Since I never know what to wear and my hair was starting to look like Bo Duke's, I decided I needed a haircut to make me feel better. I unpacked my Mandy Moore pics and got out the phone book. I found a lot of strangely named salons ("Hotheads" and "Total Concern for the Bride"), so I decided to get out of the house and do some drive-bys of these places. I ended up getting my hair cut in Regis at the mall by a woman named Jesus (she went by Maggie) who told me she had washed my hair twice so I wouldn't have to wash it the next day.

I also have some blue Nike casual tennis shoes that I have taken to wearing daily. They are comfortable and cute and have a small pattern of clusters of three flowers. It turns out though that the clusters of three flowers look like paw prints and peeps think I'm running around in "Blue's Clues" shoes. Not exactly chic, I know. But it hasn't stopped me from wearing them everyday no matter what color or style of top I have on.

I never said "top" until I married Neil who always says it when I ask him what I will wear. "What will I wear today, husband?" "Jeans and a top" is his standard, very helpful reply. I think it's because he doesn't know whether he should say shirt or blouse or better yet, something specific. But it's still cute and I'm going to stick with it. It's the least I can do now that he is trying to sport a southern accent.

Friday, February 10, 2006

I'm Married Now, Suckahs

Evabody told me that married life would be an adjustment. But as I sit here at 1 o'clock in the afternoon in my bathrobe with my orange juice, all I know is, my adjustment just hasn't been that bad. I mean, would you have to adjust to being asleep at 10:30 in the morning when your husband brings you a bowl of homemade cake frosting to eat? or when you are instant messaging in your pajamas at 3 p.m. while downing some little smokies? I don't think so. And what if you had your own bedside table with a drawer containing 4 lbs. of Snickers Minis and a bottle of Tums? I don't think I'd hear you complaining either.
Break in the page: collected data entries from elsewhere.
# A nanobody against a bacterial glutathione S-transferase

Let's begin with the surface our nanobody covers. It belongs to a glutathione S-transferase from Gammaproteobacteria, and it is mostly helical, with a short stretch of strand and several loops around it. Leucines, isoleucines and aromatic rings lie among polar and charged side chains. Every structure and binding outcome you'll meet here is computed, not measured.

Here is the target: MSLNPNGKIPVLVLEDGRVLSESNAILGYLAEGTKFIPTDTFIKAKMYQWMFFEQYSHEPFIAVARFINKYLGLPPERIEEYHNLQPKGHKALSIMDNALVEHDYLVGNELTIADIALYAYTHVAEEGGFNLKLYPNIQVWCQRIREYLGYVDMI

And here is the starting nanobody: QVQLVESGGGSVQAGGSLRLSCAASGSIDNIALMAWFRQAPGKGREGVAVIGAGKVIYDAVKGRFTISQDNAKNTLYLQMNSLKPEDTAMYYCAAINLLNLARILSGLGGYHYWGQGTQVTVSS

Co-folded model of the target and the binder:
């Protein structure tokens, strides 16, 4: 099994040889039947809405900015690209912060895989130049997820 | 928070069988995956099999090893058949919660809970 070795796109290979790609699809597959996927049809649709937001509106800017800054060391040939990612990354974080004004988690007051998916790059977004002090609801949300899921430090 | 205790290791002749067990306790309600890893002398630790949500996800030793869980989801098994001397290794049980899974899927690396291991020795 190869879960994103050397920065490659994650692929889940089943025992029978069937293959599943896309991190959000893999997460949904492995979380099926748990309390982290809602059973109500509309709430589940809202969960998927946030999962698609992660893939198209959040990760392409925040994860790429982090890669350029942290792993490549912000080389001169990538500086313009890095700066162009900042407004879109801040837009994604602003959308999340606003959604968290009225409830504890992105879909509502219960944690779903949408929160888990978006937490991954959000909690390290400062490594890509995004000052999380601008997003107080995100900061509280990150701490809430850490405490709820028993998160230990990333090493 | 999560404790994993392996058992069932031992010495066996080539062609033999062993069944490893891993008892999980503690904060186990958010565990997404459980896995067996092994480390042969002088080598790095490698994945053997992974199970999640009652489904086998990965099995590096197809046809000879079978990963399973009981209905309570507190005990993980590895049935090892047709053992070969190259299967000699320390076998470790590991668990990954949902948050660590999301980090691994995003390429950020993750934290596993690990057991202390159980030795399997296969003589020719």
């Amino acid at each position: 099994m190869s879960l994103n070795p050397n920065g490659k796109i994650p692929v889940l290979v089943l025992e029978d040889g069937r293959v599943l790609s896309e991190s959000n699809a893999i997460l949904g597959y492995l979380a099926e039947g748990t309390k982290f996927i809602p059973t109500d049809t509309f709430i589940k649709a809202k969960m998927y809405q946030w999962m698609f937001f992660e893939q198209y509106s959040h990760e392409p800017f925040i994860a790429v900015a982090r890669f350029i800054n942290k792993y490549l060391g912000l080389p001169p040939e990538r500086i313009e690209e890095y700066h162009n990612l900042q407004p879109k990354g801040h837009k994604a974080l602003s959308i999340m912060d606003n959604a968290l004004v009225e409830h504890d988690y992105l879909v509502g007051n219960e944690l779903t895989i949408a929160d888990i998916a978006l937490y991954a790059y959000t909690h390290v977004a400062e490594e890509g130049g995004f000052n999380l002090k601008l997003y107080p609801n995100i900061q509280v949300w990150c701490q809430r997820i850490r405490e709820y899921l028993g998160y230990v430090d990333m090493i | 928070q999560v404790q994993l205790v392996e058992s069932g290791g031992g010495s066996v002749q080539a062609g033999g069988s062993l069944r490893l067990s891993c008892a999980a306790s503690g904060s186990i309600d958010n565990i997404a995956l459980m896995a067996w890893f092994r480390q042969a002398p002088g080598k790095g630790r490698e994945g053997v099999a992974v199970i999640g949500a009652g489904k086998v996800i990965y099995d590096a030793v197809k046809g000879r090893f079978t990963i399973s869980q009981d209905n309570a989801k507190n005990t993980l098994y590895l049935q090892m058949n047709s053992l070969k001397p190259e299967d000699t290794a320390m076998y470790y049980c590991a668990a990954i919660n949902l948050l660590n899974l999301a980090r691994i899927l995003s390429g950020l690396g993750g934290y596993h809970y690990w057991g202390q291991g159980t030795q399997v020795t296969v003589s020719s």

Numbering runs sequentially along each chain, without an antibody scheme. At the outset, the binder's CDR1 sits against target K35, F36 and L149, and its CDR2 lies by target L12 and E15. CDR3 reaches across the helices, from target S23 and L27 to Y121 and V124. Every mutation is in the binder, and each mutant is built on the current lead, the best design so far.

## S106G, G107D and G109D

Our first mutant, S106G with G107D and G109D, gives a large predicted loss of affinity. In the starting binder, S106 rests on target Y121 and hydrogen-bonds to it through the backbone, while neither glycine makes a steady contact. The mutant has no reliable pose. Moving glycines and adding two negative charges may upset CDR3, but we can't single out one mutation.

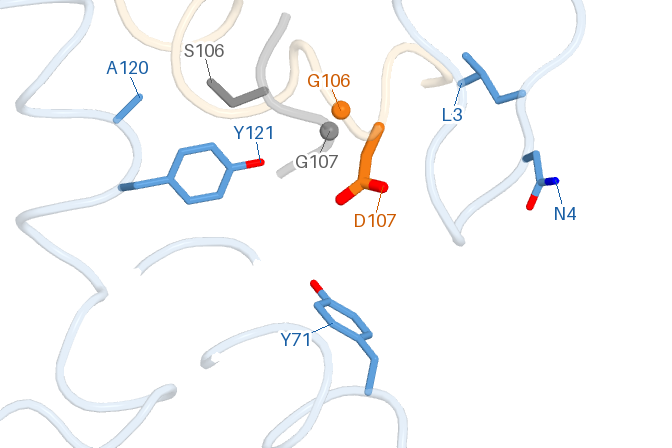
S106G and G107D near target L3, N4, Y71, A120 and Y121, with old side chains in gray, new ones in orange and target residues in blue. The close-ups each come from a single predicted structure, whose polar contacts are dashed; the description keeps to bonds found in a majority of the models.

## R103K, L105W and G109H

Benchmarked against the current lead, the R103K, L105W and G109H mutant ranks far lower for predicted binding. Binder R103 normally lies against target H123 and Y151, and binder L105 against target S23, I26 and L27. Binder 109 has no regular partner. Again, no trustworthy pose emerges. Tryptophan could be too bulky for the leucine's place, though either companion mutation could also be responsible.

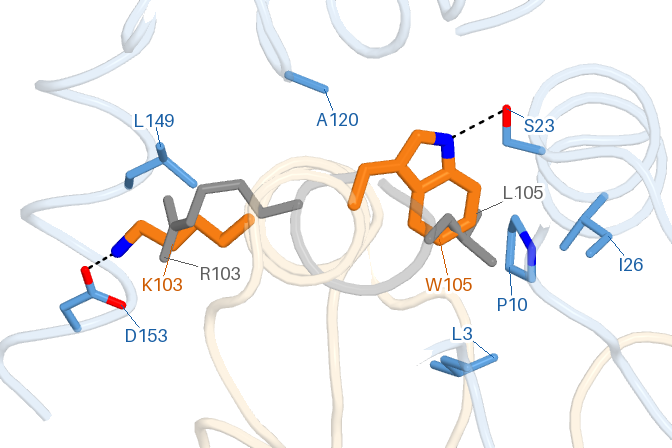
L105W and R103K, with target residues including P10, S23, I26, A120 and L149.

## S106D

Plus, it's not like we're one of these gag-me cheesey couples with matching hiking pants and water bottles who can never be apart. Neil is perfectly happy to wear his hiking pants while cooking up some supper in the kitchen while I wear mine in the other room to watch Beauty and the Geek 2.

Now that all the wedding stuff is over, this seems like cake. I mean, it wasn't really ideal to be ralphing in front of my fiance on the trip from Tennessee to Utah before our wedding. Or when our sheepherder sealer consistently mispronounced my name. Or when he mispronounced pornography (as phonography) for that matter. But is mentioning pornography during a marriage ceremony really a good idea anyway?

And maybe the officiator at our ring ceremony did use my mother's first name instead of mine. And maybe I did nail my 14-year-old sister in the face when I tossed my bouquet. But these were all just trivial bumps on the road to a fabulous life with a man who is just happy when I address him as "husband" because it's a step in the right direction from "dude."